FXStreet (Mumbai) – Cheaper oil and Western sanctions still weigh on Russia’s GDP outlook, which may shave 9% off the country’s GDP, the International Monetary Fund (IMF) said in a recent report.

The Fund estimated the immediate effect of sanctions and counter-sanctions could wipe between 1 and 1.5% off GDP, but the cumulative loss in output could reach 9% over the medium term.

Key Findings:

“The effects of sanctions in terms of external access to financial markets and new investment technology will linger.”

“Slow-moving structural reforms, sluggish investment and adverse population dynamics are all part of the picture,”

“The external shocks, added to pre-existing structural weaknesses, are certainly weighing on Russia’s growth prospects. Maintaining a prudent fiscal policy and reviving slow-moving structural reforms could help unlock Russia’s growth potential.”
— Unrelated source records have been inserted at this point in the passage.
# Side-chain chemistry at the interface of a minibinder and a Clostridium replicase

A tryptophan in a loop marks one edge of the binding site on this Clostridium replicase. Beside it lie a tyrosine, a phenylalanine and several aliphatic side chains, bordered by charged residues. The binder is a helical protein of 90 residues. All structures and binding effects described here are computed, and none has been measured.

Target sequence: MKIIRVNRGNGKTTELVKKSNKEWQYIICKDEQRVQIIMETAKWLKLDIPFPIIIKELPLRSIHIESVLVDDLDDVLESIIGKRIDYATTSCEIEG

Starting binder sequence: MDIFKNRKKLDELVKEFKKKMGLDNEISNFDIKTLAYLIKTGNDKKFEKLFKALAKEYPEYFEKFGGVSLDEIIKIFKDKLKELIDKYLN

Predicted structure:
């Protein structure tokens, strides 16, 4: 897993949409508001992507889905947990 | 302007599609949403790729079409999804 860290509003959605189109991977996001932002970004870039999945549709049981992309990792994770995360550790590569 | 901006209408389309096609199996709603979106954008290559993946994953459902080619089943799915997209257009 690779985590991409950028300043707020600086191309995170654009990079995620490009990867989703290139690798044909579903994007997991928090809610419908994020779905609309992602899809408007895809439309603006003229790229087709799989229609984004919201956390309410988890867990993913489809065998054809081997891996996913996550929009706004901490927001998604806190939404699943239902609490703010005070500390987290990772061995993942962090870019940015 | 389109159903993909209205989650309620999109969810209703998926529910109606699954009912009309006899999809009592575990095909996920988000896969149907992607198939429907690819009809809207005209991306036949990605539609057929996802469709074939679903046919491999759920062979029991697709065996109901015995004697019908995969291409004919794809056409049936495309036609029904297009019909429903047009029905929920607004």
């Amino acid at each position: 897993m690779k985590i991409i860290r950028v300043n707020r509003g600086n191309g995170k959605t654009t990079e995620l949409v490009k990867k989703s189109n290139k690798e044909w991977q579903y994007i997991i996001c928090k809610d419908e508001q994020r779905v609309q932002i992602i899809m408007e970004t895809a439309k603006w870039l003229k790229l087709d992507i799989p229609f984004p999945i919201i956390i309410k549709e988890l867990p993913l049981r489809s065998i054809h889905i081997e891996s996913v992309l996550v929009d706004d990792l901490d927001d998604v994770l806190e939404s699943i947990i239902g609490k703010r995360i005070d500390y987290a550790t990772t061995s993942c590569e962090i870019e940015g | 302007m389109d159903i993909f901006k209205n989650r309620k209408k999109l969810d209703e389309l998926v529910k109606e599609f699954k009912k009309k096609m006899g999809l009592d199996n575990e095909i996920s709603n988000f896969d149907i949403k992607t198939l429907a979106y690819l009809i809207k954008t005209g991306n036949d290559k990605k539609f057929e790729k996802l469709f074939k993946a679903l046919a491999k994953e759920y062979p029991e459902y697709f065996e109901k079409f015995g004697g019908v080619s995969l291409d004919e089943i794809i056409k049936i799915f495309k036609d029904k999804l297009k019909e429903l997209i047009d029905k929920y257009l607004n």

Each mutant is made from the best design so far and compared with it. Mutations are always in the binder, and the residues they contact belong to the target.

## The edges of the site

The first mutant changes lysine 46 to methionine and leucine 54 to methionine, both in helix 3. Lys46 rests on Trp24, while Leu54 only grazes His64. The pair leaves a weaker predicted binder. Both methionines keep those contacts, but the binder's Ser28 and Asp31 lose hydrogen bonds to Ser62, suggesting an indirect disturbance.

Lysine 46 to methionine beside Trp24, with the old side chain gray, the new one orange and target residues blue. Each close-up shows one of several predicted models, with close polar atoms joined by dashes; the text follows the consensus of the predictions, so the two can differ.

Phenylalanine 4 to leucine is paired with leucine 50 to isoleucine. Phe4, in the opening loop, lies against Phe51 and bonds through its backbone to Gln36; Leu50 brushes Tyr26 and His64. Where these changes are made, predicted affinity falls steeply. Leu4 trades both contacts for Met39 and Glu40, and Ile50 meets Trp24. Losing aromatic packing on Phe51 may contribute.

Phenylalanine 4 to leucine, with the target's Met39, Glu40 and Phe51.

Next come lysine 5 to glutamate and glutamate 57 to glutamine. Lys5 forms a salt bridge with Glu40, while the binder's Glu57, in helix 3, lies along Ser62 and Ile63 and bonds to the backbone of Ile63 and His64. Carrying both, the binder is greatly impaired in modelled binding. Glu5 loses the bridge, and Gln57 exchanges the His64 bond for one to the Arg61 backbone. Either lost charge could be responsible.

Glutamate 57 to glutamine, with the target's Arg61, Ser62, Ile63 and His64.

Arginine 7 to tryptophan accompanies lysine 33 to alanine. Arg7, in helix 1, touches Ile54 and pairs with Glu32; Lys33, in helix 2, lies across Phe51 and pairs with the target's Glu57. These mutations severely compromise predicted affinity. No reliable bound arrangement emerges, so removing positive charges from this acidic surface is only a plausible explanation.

As for monetary policy, the IMF said that in response to external shocks “the Central Bank of Russia appropriately allowed the ruble to float, setting its medium-term target for inflation at 4%.”

“Monetary policy normalization should continue at a prudent pace, commensurate with declines in inflation and inflation expectations, while carefully assessing the likelihood of upside risks to inflation.”

Cheaper oil and Western sanctions still weigh on Russia’s GDP outlook, which may shave 9% off the country’s GDP, the International Monetary Fund (IMF) said in a recent report.